While the lockout was awful to endure, there was a silver lining in that so many players were able to donate more time than they would have otherwise been unable to. According to the NHLPA's website, the locked-out players earned more than $1.8 million dollars for various charities through multiple events and appearances.
Hey, that's only a few hundred thousand dollars away from being the average yearly salary for one player in the NHL! But I digress.
Several other guys around the league have found unique ways to raise money for causes they believe in. Here's a look at a few of the best ideas from around the NHL.
Researching this was honestly a little odd because I feel like a lot of the fundraising events garner attention locally but maybe not so much nationally. So I leave the door wide open to you, darling audience—tell me about the charitable actions that I didn't read about. Tell me some stories.
"That's frickin' nuts!"
You said it, kid.
According to the NHLPA's site, over 1,000 kids from more than 50 youth hockey organizations had the chance to skate with NHL players over the course of the lockout. Pretty staggering impact there.
I still remember the day I got to pass a puck around with Willie O'Ree as a kid, and I'm sure all those children will vividly remember their day with an NHL player as well. Perhaps the only thing cooler than the idea itself was the fact that it was a player-driven initiative.

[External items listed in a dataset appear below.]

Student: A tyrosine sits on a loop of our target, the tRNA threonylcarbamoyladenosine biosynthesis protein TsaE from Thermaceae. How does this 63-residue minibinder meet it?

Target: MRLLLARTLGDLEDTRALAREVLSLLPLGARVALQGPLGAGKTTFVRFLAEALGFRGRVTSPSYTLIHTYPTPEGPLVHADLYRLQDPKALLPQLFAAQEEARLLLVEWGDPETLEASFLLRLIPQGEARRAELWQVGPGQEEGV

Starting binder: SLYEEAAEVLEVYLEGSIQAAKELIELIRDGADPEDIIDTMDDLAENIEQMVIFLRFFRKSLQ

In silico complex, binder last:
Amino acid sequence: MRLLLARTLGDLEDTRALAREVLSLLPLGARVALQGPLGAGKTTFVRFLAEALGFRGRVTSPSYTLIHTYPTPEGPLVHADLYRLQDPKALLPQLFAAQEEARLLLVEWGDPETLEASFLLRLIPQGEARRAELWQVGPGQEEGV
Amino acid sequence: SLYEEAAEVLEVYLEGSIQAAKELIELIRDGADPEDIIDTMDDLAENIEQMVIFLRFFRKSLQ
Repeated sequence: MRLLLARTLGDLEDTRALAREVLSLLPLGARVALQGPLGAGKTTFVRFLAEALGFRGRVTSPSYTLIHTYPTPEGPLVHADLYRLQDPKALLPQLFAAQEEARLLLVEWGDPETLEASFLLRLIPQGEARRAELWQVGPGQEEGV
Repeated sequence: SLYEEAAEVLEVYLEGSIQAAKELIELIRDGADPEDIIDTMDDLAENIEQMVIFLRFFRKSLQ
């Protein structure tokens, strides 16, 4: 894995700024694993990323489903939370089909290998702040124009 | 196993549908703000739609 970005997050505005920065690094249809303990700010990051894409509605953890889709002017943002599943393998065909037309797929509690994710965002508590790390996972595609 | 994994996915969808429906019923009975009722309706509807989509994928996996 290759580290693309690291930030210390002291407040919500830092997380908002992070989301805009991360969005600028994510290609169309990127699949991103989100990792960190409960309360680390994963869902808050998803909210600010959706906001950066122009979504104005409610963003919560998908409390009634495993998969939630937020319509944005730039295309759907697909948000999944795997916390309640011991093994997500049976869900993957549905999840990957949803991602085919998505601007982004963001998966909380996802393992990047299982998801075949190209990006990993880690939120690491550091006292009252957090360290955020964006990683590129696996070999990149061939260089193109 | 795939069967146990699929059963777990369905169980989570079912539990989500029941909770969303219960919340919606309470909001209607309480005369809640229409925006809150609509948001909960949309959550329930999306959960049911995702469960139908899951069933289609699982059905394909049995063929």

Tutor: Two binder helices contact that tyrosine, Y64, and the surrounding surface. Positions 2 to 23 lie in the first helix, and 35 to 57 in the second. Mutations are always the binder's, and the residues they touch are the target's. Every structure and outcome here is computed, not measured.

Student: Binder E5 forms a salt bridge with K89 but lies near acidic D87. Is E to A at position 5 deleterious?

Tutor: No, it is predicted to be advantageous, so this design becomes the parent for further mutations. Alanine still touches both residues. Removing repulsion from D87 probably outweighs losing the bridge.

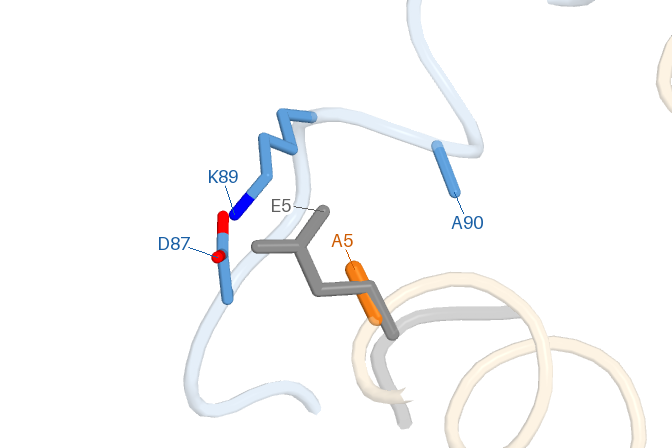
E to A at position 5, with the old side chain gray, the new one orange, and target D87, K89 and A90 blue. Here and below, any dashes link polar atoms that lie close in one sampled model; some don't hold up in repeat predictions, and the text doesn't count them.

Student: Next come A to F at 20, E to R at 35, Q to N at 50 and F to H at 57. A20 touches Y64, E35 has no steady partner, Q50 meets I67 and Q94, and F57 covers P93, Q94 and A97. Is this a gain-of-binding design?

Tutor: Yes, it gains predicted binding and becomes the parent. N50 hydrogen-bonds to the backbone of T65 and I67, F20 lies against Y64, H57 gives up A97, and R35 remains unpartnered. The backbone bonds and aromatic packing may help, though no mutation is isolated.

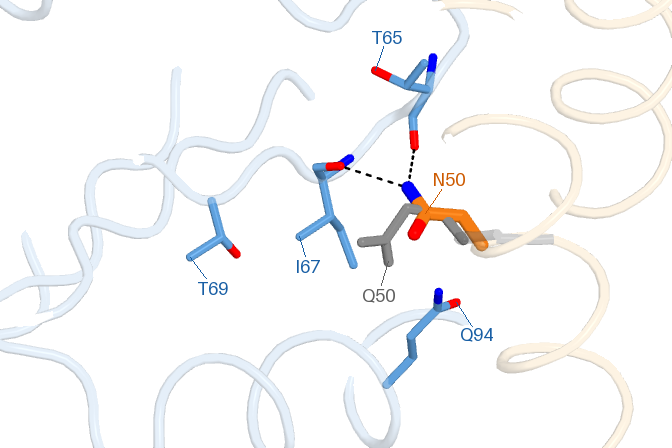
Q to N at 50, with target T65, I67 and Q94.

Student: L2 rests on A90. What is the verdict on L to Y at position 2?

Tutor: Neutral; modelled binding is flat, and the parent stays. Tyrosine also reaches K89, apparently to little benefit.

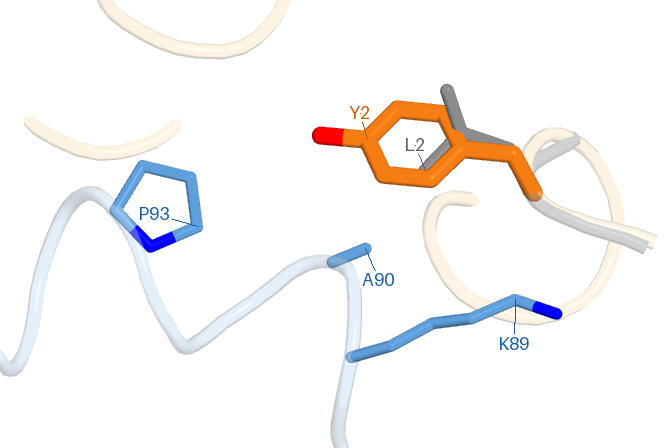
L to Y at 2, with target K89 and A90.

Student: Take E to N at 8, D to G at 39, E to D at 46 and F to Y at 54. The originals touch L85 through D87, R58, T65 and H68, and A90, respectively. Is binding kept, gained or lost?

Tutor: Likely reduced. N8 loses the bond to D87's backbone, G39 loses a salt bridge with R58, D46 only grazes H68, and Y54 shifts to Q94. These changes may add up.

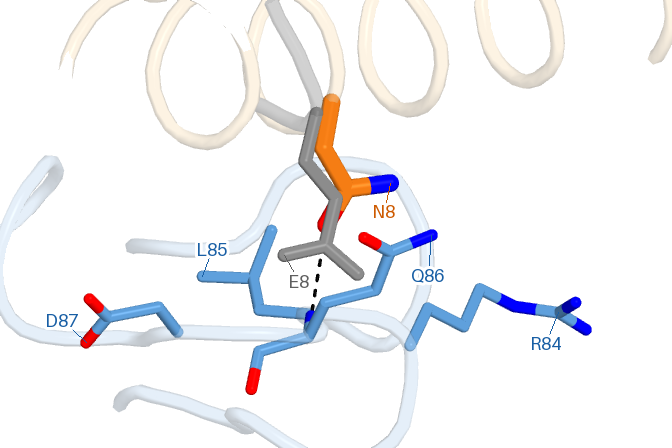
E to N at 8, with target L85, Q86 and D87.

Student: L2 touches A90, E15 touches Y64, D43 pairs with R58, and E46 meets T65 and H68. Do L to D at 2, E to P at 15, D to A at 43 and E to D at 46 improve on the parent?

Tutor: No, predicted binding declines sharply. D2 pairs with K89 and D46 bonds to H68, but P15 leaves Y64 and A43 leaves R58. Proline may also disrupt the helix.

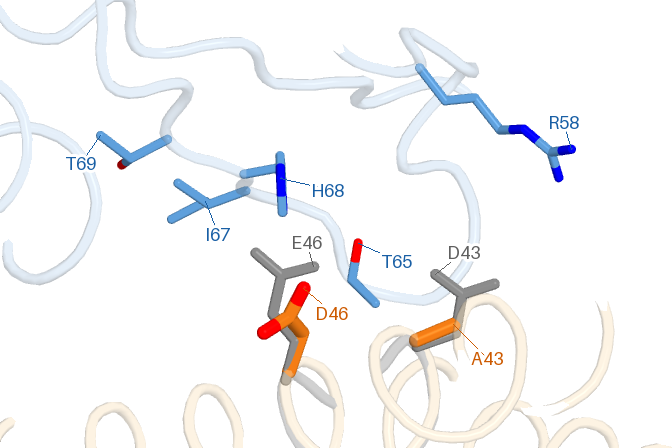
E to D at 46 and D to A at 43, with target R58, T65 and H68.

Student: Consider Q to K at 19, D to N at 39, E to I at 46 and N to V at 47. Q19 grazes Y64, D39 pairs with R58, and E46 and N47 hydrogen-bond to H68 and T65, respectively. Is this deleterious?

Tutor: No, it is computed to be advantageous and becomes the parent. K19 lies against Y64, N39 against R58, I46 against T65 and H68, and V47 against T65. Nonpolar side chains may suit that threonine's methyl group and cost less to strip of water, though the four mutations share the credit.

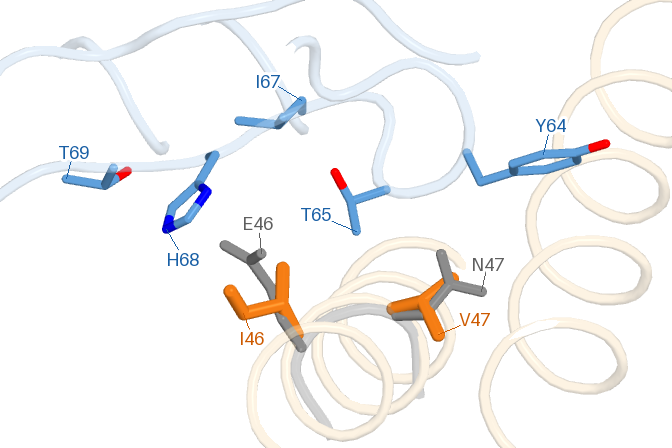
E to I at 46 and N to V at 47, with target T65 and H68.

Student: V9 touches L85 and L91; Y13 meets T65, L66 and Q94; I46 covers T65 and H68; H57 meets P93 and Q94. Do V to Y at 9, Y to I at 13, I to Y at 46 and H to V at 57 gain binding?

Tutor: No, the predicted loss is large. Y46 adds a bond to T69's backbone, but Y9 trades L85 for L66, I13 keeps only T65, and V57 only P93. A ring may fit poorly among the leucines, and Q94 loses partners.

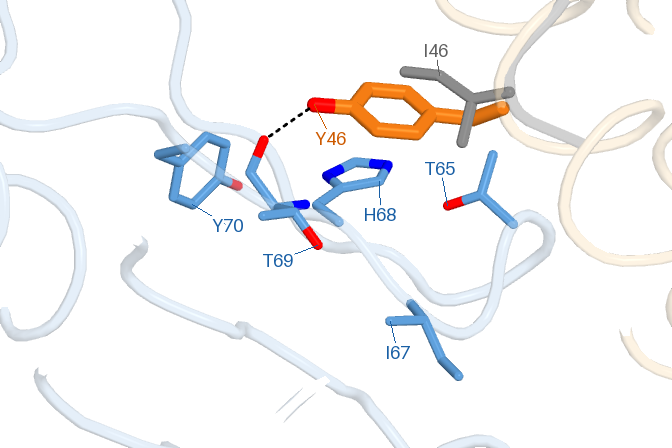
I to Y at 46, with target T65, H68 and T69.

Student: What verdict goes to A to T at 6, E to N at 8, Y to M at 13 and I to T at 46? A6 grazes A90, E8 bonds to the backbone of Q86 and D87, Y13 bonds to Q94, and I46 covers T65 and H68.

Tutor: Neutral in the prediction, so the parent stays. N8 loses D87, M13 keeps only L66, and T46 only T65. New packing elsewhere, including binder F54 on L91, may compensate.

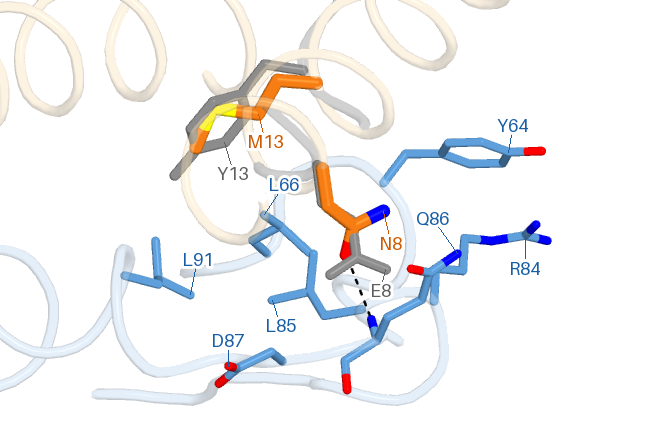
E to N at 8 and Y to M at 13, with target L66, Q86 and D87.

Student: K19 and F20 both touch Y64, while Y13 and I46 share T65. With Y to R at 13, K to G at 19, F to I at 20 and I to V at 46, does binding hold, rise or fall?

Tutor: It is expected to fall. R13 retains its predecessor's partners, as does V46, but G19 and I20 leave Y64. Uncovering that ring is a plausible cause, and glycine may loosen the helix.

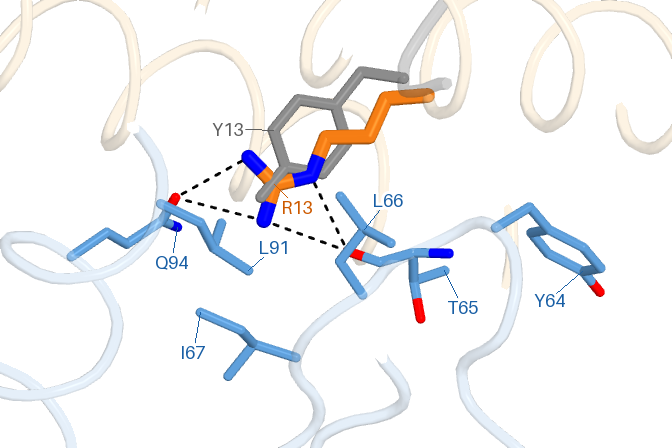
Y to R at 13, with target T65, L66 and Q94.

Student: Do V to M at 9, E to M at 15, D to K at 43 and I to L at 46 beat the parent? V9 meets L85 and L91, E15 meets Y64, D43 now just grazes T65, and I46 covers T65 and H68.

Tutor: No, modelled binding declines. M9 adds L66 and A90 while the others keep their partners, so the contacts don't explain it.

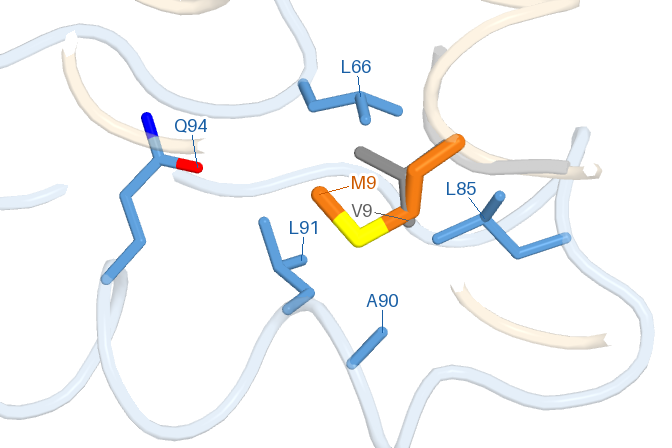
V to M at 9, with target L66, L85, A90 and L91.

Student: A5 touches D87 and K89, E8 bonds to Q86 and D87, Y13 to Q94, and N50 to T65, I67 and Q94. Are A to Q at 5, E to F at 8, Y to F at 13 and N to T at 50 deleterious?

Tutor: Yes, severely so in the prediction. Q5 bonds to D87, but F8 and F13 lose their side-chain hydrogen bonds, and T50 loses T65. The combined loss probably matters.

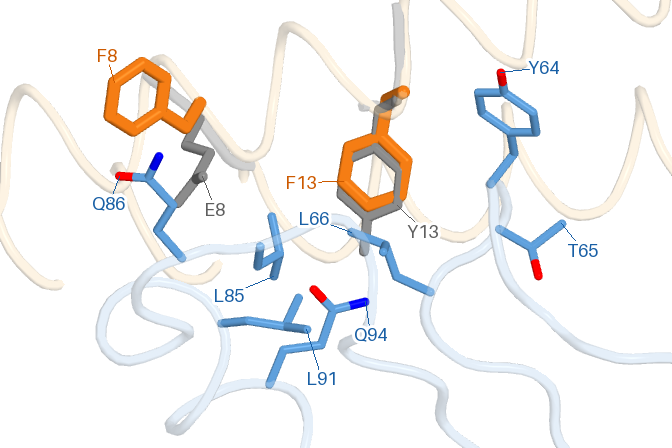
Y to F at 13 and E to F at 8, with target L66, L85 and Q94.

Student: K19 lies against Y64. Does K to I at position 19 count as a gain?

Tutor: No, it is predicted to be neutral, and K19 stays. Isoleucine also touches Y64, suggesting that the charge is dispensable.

#foundaplacetoskate became a bit of a rallying point on Twitter during the lockout, with players posting photos of their skate-arounds and connecting with the kids they skated with via social media after the fact.
Say what you want about Don Fehr and the NHLPA, but those guys sure know how to produce a video (sorry, the broadcasting major in me slips out from time to time).
Here's another great charity effort from the locked out NHL players. Team Subban and Team Stamkos took to the ice to raise money for the RBC Play Hockey Charity Challenge, a charity that supports grassroots hockey campaigns across Canada.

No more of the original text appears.